Personal life
- Born: Kishansinh Parmar 27 January 1888 Rupaheli, Mewad
- Died: 3 June 1976 (aged 88)
- Occupation: Scholar of orientalism, archeology, indology and Jainism

Religious life
- Religion: Jainism
- Sect: Śvētāmbara Sthānakavāsī

= Jinvijay =

Scholar of orientalism, India (1888–1976)

Muni Jinvijayji (27 January 1888 – 3 June 1976) was a scholar of orientalism, archeology, indology and Jainism from India.

==Biography==
Jinvijay was born in Rupaheli, Mewad near Udaipur on 27 January 1888 to Vriddhisinh and Rajkumari. His birth name was Kishansinh Parmar. He lost his parents at early age and after his contact with Muni Devihans, he was interested in Jainism. He was initiated as Sthanakvasi Jain monk in 1903. He was later initiated in Samvegi order of Śvetāmbara Jain monks (Murtipujaka sect) and was given new name, Muni Jinvijay. He learned Sanskrit and Prakrit literature under Kantivijay, a Jain ascetic from Patan, Gujarat.
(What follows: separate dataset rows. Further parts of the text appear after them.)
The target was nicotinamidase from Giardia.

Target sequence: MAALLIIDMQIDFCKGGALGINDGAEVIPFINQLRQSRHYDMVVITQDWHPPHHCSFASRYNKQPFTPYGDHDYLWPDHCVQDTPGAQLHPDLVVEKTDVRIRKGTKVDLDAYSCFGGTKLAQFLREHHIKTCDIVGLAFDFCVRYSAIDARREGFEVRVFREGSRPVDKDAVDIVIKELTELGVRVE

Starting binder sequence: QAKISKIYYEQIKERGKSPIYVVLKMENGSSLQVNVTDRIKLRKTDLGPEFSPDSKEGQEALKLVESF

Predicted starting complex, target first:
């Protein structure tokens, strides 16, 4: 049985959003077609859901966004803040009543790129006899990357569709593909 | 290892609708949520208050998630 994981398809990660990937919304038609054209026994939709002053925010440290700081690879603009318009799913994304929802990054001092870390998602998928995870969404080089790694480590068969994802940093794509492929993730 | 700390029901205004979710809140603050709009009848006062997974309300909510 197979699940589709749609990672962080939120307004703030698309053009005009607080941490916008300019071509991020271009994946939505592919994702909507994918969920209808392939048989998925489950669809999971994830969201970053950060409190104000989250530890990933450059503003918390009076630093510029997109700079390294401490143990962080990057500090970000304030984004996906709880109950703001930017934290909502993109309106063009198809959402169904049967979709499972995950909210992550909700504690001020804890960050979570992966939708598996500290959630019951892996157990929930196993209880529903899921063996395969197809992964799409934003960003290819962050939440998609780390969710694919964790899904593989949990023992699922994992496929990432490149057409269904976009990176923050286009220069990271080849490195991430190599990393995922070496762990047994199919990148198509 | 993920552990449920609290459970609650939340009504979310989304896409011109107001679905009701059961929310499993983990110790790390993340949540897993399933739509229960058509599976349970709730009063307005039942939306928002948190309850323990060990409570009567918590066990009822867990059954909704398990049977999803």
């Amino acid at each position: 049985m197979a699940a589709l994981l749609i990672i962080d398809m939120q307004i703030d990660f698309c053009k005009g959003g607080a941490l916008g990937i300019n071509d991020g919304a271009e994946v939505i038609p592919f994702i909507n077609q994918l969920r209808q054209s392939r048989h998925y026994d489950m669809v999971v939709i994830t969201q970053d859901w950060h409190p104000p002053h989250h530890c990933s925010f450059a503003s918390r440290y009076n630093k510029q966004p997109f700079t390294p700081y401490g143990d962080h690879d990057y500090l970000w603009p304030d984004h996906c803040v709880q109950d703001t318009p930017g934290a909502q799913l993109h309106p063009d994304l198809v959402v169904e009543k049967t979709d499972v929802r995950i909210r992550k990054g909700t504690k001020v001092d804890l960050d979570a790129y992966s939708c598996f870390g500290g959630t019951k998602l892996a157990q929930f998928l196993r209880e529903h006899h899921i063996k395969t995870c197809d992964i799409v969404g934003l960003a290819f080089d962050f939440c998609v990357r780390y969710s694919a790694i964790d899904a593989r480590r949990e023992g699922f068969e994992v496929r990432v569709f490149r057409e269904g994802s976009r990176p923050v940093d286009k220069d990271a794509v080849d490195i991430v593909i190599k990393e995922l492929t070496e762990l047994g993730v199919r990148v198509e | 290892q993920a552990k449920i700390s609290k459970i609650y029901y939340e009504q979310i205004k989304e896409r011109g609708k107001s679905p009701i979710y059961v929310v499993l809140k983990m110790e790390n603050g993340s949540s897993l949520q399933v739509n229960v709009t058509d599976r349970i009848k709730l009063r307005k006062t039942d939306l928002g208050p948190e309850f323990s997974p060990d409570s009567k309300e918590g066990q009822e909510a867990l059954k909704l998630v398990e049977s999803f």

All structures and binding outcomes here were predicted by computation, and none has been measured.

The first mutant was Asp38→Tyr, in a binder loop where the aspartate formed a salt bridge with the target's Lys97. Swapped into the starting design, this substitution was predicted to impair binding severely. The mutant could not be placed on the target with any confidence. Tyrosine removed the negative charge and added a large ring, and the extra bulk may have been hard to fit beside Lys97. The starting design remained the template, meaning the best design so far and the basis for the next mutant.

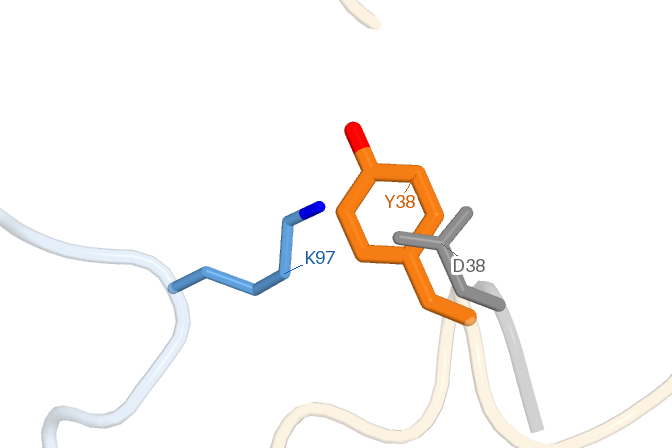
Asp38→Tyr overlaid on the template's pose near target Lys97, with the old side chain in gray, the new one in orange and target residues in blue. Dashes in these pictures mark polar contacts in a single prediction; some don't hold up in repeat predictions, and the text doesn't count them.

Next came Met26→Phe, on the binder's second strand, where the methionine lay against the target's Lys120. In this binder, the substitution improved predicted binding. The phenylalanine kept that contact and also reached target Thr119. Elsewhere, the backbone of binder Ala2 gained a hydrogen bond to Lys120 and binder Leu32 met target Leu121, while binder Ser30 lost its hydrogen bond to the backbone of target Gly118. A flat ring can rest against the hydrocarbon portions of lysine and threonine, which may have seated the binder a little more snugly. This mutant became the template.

He renounced monkhood and decided to live as a professor. He joined Gujarat Vidyapith as a principal of archeology department for few years on invitation of Mahatma Gandhi. He went to Germany in 1928 to study Indology. He returned to India in 1929. He participated in the Salt March of Indian independence movement in 1930 and was imprisoned at Nasik Jail where he met K. M. Munshi. He joined Shantiniketan as a professor of Jain literature and taught there from 1932 to 1936. He headed archeology department of Bharatiya Vidya Bhavan in 1939. He became honorary director of Rajasthan Oriental Research Institute in 1950. He served as a head of history and archeology department of Gujarati Sahitya Parishad. He retired in 1967. He died following lung cancer on 3 June 1976 at Ahmedabad.

==Works==
He had published more than 20 books and edited and translated several others.

===Selected works===
- A catalogue of Sanskrit and Prakrit manuscripts in the Rajasthan Oriental Research Institute : Jodhpur collection
- Prabandhakośa (editor)
- Prabandhacintāmaṇi (editor)
- Puratana Prabandha Sangraha (editor), 1936
- Kumārapāla caritrasaṃgraha
- Karṇāmṛta-prapā
- Hetubinduṭīkā
- Auktikapada
- Uktiyaka
- Sandesh Rasak, 1945

==Recognition ==
He was awarded the Padma Shri, the fourth highest civilian award in India, in 1961 for his contributions in the field of literature and education.